[SUPPLIED DATA]:

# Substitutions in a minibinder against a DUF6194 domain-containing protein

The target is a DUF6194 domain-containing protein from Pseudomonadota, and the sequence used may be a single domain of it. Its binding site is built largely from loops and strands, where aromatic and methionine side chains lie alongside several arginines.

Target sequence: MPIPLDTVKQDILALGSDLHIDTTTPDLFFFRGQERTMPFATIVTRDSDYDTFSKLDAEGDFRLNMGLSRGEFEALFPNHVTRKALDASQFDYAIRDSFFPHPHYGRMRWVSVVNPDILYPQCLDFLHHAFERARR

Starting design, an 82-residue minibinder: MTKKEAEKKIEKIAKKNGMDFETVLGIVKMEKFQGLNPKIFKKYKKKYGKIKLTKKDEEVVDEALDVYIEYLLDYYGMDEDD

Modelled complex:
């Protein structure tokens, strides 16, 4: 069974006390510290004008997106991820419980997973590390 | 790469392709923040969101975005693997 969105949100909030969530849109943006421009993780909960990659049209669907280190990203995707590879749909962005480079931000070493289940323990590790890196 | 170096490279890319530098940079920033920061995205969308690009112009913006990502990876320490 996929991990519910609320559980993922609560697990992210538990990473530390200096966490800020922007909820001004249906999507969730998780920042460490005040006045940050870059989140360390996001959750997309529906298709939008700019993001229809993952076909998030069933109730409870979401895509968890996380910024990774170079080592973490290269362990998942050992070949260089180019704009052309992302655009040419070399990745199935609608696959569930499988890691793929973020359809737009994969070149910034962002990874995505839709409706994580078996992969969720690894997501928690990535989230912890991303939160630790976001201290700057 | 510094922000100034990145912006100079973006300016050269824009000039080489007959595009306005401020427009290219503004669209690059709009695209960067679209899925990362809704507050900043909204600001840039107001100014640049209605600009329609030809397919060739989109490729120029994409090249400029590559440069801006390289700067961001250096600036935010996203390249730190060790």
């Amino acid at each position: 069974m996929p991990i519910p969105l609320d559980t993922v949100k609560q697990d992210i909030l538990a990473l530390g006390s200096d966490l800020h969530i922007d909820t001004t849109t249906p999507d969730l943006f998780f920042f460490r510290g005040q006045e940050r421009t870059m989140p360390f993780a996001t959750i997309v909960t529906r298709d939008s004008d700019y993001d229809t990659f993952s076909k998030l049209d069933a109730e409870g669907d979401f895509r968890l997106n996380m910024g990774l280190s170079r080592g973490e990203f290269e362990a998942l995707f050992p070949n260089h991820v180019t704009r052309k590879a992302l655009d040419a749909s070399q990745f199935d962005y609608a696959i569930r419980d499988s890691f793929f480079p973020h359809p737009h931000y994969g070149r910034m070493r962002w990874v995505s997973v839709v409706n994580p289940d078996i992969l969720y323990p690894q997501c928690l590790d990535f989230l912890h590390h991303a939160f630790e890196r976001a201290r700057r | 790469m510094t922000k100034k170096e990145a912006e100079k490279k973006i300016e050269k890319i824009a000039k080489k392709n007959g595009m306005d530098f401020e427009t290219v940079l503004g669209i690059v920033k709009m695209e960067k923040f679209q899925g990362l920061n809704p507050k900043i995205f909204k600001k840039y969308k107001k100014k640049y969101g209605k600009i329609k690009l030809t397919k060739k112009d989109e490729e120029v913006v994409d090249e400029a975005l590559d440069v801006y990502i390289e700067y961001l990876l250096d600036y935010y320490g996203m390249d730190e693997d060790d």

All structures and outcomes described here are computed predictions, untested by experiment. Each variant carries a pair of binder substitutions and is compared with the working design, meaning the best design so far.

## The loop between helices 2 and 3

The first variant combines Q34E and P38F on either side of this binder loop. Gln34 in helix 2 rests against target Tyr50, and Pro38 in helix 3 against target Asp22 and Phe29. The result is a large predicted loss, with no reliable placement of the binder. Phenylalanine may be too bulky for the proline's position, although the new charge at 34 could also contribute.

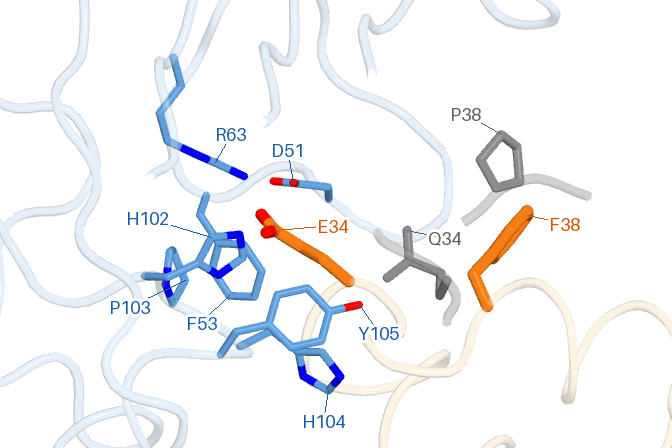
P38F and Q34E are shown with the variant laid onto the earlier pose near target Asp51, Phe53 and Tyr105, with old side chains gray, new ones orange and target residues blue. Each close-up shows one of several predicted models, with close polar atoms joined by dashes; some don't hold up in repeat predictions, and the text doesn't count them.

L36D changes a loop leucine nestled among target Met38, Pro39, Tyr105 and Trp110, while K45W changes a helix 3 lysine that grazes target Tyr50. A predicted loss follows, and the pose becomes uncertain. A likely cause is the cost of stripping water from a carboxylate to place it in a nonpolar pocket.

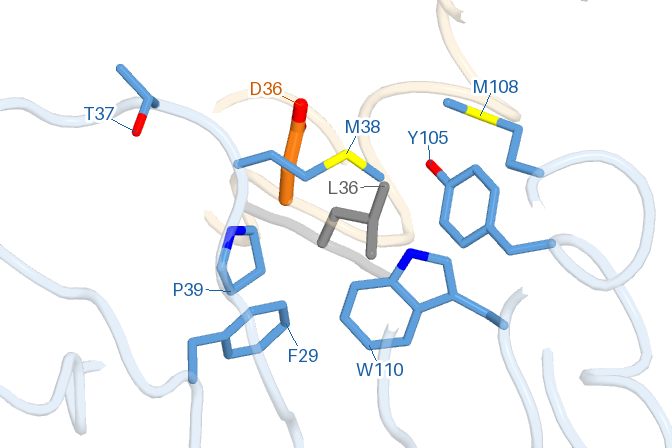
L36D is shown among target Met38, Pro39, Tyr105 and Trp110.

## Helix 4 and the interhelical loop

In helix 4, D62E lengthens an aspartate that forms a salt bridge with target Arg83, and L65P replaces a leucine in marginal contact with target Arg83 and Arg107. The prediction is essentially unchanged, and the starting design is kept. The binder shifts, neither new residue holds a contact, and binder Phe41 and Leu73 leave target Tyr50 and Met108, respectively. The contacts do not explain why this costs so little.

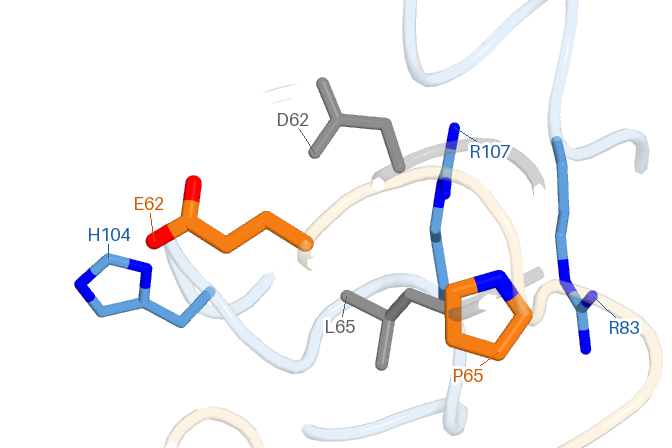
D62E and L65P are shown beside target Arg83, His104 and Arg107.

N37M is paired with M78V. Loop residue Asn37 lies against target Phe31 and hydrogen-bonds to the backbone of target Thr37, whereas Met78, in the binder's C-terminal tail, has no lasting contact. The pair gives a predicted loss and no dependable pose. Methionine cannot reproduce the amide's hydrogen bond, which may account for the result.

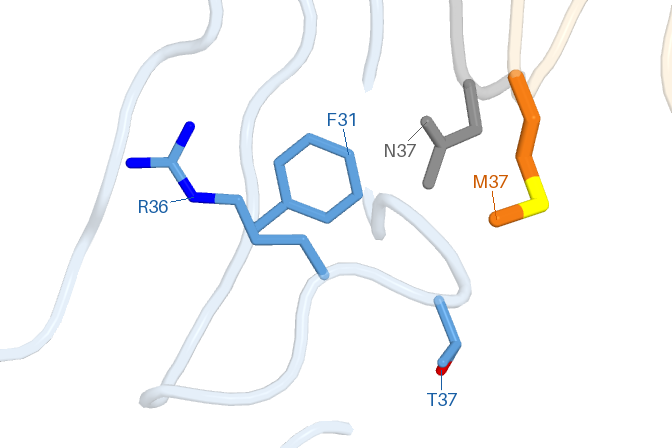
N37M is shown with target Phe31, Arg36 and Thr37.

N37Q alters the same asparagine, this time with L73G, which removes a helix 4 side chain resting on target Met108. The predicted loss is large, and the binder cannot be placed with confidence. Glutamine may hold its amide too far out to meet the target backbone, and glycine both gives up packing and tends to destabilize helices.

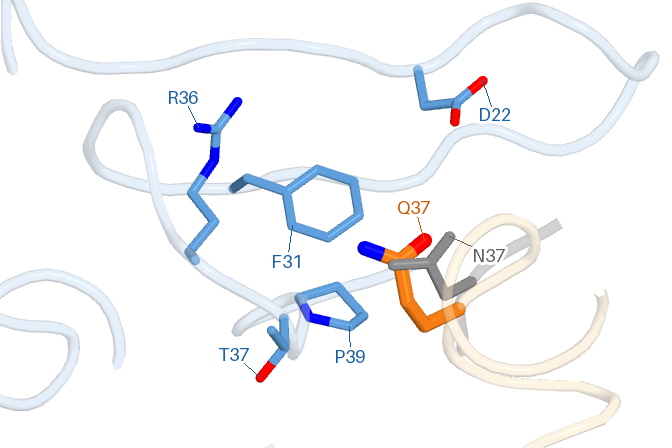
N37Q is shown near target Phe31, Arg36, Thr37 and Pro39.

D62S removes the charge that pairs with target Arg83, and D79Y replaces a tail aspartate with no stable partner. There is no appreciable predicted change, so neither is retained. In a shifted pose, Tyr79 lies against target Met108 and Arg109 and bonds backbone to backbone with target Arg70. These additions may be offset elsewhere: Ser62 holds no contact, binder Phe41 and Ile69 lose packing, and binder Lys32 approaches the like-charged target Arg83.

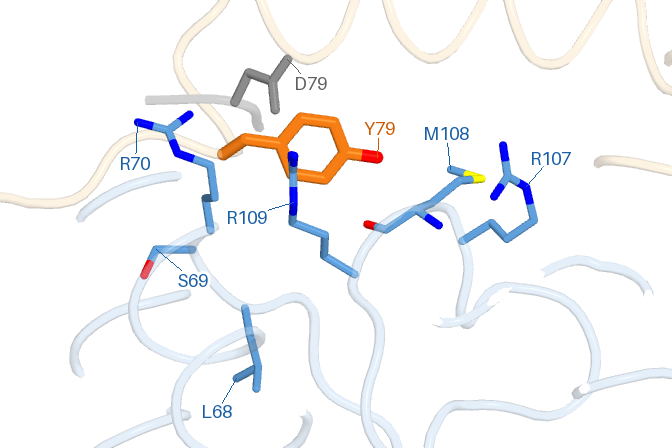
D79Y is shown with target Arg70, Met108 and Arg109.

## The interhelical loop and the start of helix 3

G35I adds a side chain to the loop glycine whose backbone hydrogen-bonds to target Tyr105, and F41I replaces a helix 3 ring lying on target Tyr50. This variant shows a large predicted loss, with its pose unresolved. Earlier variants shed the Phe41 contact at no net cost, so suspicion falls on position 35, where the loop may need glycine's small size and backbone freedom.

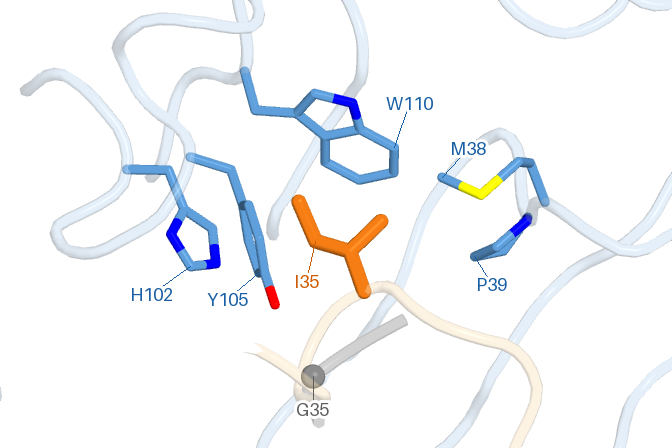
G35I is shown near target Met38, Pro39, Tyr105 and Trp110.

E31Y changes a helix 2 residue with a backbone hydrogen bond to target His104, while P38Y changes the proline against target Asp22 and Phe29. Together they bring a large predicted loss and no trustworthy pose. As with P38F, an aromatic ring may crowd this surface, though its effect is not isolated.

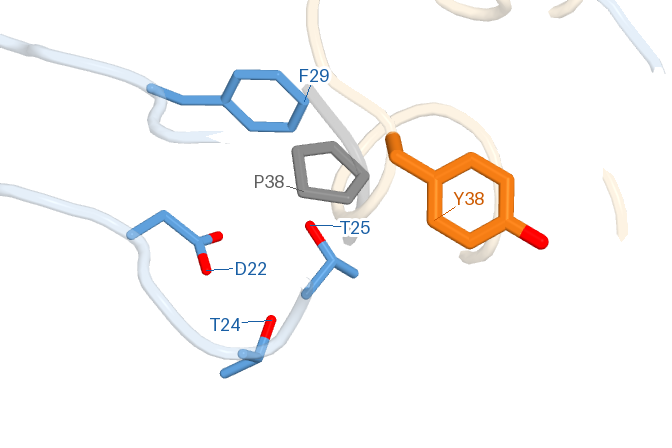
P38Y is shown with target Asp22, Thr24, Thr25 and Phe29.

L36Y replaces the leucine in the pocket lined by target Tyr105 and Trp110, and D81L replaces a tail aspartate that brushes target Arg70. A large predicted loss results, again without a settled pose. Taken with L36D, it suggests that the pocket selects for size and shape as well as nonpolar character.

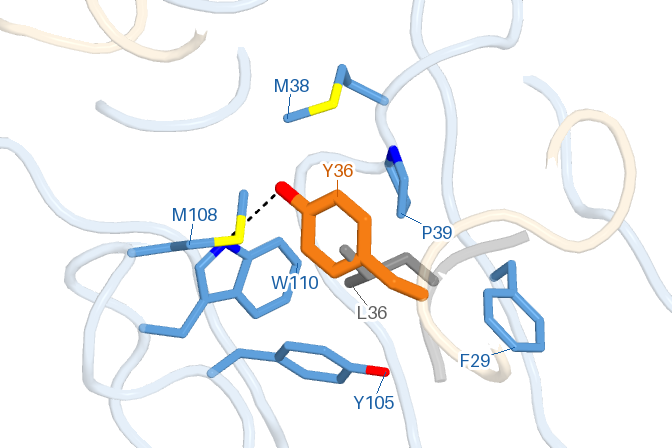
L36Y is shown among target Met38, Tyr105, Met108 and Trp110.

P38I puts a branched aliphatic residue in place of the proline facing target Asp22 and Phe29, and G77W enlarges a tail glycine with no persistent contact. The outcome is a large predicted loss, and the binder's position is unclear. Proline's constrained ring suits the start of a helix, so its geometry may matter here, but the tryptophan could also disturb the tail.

[ASSIGNED TASK]: From the first line above through the line that contains "structure tokens, strides", quote each line exactly. Output nothing more.

[TASK SOLUTION]:
# Substitutions in a minibinder against a DUF6194 domain-containing protein

The target is a DUF6194 domain-containing protein from Pseudomonadota, and the sequence used may be a single domain of it. Its binding site is built largely from loops and strands, where aromatic and methionine side chains lie alongside several arginines.

Target sequence: MPIPLDTVKQDILALGSDLHIDTTTPDLFFFRGQERTMPFATIVTRDSDYDTFSKLDAEGDFRLNMGLSRGEFEALFPNHVTRKALDASQFDYAIRDSFFPHPHYGRMRWVSVVNPDILYPQCLDFLHHAFERARR

Starting design, an 82-residue minibinder: MTKKEAEKKIEKIAKKNGMDFETVLGIVKMEKFQGLNPKIFKKYKKKYGKIKLTKKDEEVVDEALDVYIEYLLDYYGMDEDD

Modelled complex:
């Protein structure tokens, strides 16, 4: 069974006390510290004008997106991820419980997973590390 | 790469392709923040969101975005693997 969105949100909030969530849109943006421009993780909960990659049209669907280190990203995707590879749909962005480079931000070493289940323990590790890196 | 170096490279890319530098940079920033920061995205969308690009112009913006990502990876320490 996929991990519910609320559980993922609560697990992210538990990473530390200096966490800020922007909820001004249906999507969730998780920042460490005040006045940050870059989140360390996001959750997309529906298709939008700019993001229809993952076909998030069933109730409870979401895509968890996380910024990774170079080592973490290269362990998942050992070949260089180019704009052309992302655009040419070399990745199935609608696959569930499988890691793929973020359809737009994969070149910034962002990874995505839709409706994580078996992969969720690894997501928690990535989230912890991303939160630790976001201290700057 | 510094922000100034990145912006100079973006300016050269824009000039080489007959595009306005401020427009290219503004669209690059709009695209960067679209899925990362809704507050900043909204600001840039107001100014640049209605600009329609030809397919060739989109490729120029994409090249400029590559440069801006390289700067961001250096600036935010996203390249730190060790």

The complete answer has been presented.